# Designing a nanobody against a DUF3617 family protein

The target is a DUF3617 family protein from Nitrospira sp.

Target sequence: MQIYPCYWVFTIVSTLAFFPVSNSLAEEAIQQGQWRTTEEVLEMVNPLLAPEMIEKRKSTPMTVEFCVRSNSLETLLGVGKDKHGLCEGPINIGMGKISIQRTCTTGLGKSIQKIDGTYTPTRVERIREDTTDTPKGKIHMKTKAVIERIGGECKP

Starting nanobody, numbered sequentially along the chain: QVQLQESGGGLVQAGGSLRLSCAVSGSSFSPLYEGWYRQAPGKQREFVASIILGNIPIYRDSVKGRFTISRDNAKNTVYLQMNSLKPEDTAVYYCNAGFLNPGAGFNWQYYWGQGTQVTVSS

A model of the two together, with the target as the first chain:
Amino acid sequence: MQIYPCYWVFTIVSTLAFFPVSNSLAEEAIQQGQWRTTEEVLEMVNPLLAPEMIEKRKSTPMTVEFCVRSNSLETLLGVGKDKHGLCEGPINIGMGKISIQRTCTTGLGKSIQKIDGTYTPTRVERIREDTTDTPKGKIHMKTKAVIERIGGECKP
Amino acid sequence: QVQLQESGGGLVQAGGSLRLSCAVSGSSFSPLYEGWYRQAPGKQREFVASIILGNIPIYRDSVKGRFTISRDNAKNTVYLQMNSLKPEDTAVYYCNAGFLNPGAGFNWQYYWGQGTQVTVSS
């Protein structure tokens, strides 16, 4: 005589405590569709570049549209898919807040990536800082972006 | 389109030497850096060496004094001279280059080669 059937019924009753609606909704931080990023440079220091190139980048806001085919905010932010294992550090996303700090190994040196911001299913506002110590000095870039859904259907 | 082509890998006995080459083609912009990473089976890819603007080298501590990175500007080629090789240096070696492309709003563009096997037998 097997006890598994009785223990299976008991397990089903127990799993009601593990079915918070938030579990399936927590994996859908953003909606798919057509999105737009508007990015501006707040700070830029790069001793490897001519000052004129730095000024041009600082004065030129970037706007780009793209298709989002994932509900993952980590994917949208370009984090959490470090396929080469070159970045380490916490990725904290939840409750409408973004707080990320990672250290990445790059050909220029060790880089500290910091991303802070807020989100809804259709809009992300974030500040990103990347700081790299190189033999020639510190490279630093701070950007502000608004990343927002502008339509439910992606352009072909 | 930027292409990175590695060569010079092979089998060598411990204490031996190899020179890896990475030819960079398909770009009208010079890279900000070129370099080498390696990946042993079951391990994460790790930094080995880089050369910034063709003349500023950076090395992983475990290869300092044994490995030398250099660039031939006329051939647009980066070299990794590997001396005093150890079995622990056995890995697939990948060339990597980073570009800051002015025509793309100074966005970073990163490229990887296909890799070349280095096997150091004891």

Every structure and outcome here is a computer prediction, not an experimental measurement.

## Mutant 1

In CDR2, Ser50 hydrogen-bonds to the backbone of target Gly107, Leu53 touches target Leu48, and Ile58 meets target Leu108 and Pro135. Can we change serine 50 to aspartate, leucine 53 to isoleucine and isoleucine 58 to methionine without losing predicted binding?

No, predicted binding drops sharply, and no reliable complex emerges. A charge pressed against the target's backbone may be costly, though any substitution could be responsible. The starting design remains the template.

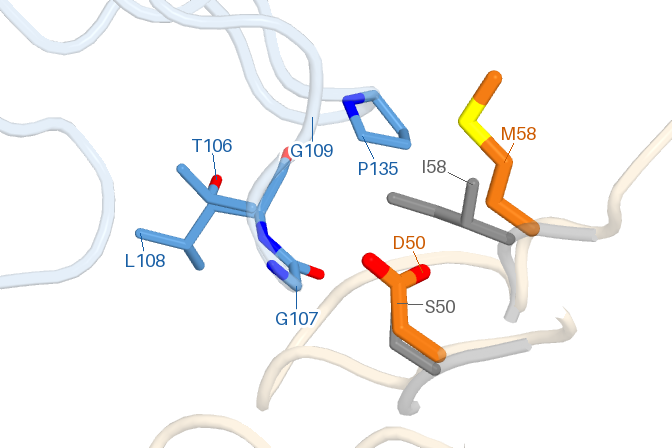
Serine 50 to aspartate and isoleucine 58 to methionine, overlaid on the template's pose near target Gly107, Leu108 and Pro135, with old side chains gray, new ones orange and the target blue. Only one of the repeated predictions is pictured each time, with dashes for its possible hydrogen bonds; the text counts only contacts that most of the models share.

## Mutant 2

- **Your goal**: Produce an exact copy of the lines from the line containing "## Mutant 1" through the last line of the records, with no pictures and no other text.

- **Solution to the problem**:
## Mutant 1

In CDR2, Ser50 hydrogen-bonds to the backbone of target Gly107, Leu53 touches target Leu48, and Ile58 meets target Leu108 and Pro135. Can we change serine 50 to aspartate, leucine 53 to isoleucine and isoleucine 58 to methionine without losing predicted binding?

No, predicted binding drops sharply, and no reliable complex emerges. A charge pressed against the target's backbone may be costly, though any substitution could be responsible. The starting design remains the template.

Serine 50 to aspartate and isoleucine 58 to methionine, overlaid on the template's pose near target Gly107, Leu108 and Pro135, with old side chains gray, new ones orange and the target blue. Only one of the repeated predictions is pictured each time, with dashes for its possible hydrogen bonds; the text counts only contacts that most of the models share.

## Mutant 2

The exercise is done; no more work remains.